= Thomas Hogan (artist) =

Canadian First Nations artist

Thomas Hogan (October 31, 1955 – January 17, 2014) was a Canadian First Nations artist. He painted in the Woodlands style, and lived on the streets in several Canadian cities.

== Personal life ==
Hogan was born in Sioux Lookout in northern Ontario. After being abandoned at the age of one year by his Ojibway mother and Irish father, Hogan was raised in foster homes. He was abused as a child by foster parents, and began sniffing glue and drinking alcohol at age thirteen. At seventeen, Hogan was convicted of attempted robbery of a jewelry store, and served two and half years in the Stony Mountain prison in Manitoba.
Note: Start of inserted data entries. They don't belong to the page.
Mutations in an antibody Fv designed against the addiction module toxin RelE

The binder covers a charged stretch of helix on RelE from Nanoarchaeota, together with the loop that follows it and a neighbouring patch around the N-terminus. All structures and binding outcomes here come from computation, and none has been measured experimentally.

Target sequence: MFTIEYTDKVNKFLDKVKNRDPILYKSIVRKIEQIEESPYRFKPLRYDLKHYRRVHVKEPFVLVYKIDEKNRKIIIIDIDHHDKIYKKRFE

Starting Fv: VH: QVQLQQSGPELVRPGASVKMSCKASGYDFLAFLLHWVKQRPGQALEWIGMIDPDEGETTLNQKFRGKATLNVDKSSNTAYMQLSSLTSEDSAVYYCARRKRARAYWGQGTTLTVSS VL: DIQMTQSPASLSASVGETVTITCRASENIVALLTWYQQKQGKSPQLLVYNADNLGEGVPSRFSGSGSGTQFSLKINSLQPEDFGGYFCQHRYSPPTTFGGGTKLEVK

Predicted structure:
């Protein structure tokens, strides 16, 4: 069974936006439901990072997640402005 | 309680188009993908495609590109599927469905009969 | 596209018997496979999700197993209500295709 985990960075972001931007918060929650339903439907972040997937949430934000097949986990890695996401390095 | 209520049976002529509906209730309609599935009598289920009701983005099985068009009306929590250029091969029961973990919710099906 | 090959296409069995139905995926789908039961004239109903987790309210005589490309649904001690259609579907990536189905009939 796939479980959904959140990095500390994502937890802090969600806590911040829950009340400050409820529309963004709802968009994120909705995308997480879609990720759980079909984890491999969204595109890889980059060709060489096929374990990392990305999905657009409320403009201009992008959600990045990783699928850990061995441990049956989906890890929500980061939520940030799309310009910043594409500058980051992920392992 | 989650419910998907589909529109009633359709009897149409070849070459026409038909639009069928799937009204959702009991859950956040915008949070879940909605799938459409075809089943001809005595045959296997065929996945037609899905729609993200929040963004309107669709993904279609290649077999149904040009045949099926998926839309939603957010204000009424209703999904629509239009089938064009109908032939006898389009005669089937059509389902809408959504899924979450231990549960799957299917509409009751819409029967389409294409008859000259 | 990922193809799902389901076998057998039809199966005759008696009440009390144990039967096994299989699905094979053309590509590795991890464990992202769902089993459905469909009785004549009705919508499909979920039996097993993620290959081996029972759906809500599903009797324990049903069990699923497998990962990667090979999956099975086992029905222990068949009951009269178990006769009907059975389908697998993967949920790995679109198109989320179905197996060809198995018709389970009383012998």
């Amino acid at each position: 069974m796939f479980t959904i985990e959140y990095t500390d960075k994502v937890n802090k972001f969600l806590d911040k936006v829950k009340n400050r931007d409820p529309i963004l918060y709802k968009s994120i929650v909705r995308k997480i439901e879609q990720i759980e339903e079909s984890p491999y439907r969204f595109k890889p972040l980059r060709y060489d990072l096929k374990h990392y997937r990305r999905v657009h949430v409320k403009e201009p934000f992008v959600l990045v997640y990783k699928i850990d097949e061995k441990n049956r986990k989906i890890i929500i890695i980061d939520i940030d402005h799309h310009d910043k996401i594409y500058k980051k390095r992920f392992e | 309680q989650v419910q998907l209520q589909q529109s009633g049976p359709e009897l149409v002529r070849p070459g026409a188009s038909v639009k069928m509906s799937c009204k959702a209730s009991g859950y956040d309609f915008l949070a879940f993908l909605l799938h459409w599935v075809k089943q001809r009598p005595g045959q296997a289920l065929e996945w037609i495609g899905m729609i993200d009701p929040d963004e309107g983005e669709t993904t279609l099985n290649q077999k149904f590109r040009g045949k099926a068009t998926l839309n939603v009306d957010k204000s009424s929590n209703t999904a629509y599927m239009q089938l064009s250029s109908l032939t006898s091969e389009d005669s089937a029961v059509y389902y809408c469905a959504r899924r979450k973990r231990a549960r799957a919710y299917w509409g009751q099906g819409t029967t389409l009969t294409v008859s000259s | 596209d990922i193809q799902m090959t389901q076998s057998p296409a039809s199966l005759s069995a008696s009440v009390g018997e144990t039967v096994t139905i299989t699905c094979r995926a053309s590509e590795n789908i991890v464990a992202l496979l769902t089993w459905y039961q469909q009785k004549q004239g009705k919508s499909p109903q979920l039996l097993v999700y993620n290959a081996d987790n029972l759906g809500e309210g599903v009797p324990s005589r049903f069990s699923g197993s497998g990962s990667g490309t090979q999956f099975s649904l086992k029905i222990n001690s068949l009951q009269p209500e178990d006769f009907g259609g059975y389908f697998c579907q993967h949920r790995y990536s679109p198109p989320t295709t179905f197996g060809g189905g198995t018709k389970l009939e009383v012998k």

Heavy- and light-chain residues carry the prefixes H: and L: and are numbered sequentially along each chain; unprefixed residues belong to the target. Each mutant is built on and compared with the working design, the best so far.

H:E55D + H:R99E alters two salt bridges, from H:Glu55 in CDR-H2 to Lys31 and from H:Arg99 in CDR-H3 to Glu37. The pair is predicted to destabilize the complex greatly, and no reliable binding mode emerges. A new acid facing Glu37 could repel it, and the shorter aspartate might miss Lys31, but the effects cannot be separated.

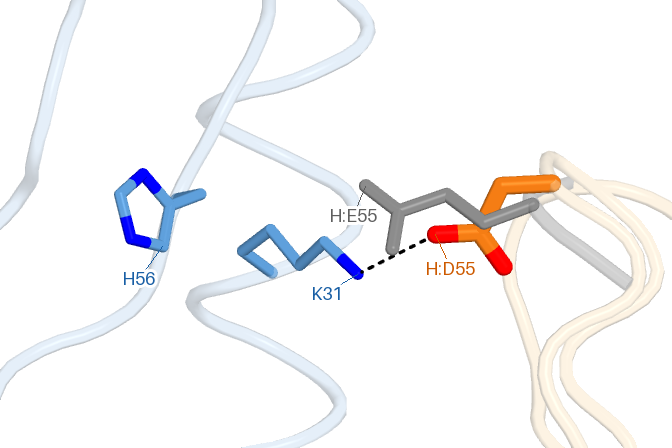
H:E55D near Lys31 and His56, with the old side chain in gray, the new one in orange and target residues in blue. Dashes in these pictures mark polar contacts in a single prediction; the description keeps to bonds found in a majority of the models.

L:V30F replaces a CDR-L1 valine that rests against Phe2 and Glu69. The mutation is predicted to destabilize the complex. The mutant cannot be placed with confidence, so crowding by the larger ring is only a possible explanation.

After his release from prison, Hogan was mostly homeless on the streets of Winnipeg and Ottawa. He suffered for alcoholism throughout his life. Hogan died in Ottawa, Ontario in 2014, from heart and liver failure.

== Art ==
Hogan's paintings are considered part of the Woodlands style of First Nations art, founded by Norval Morrisseau. His paintings use bright colours, and portray animals and First Nations mythical figures in outline form. Hogan donated 200 of his paintings to the Ottawa School of Art at his death, with the proceeds of sold paintings going to scholarships for struggling artists.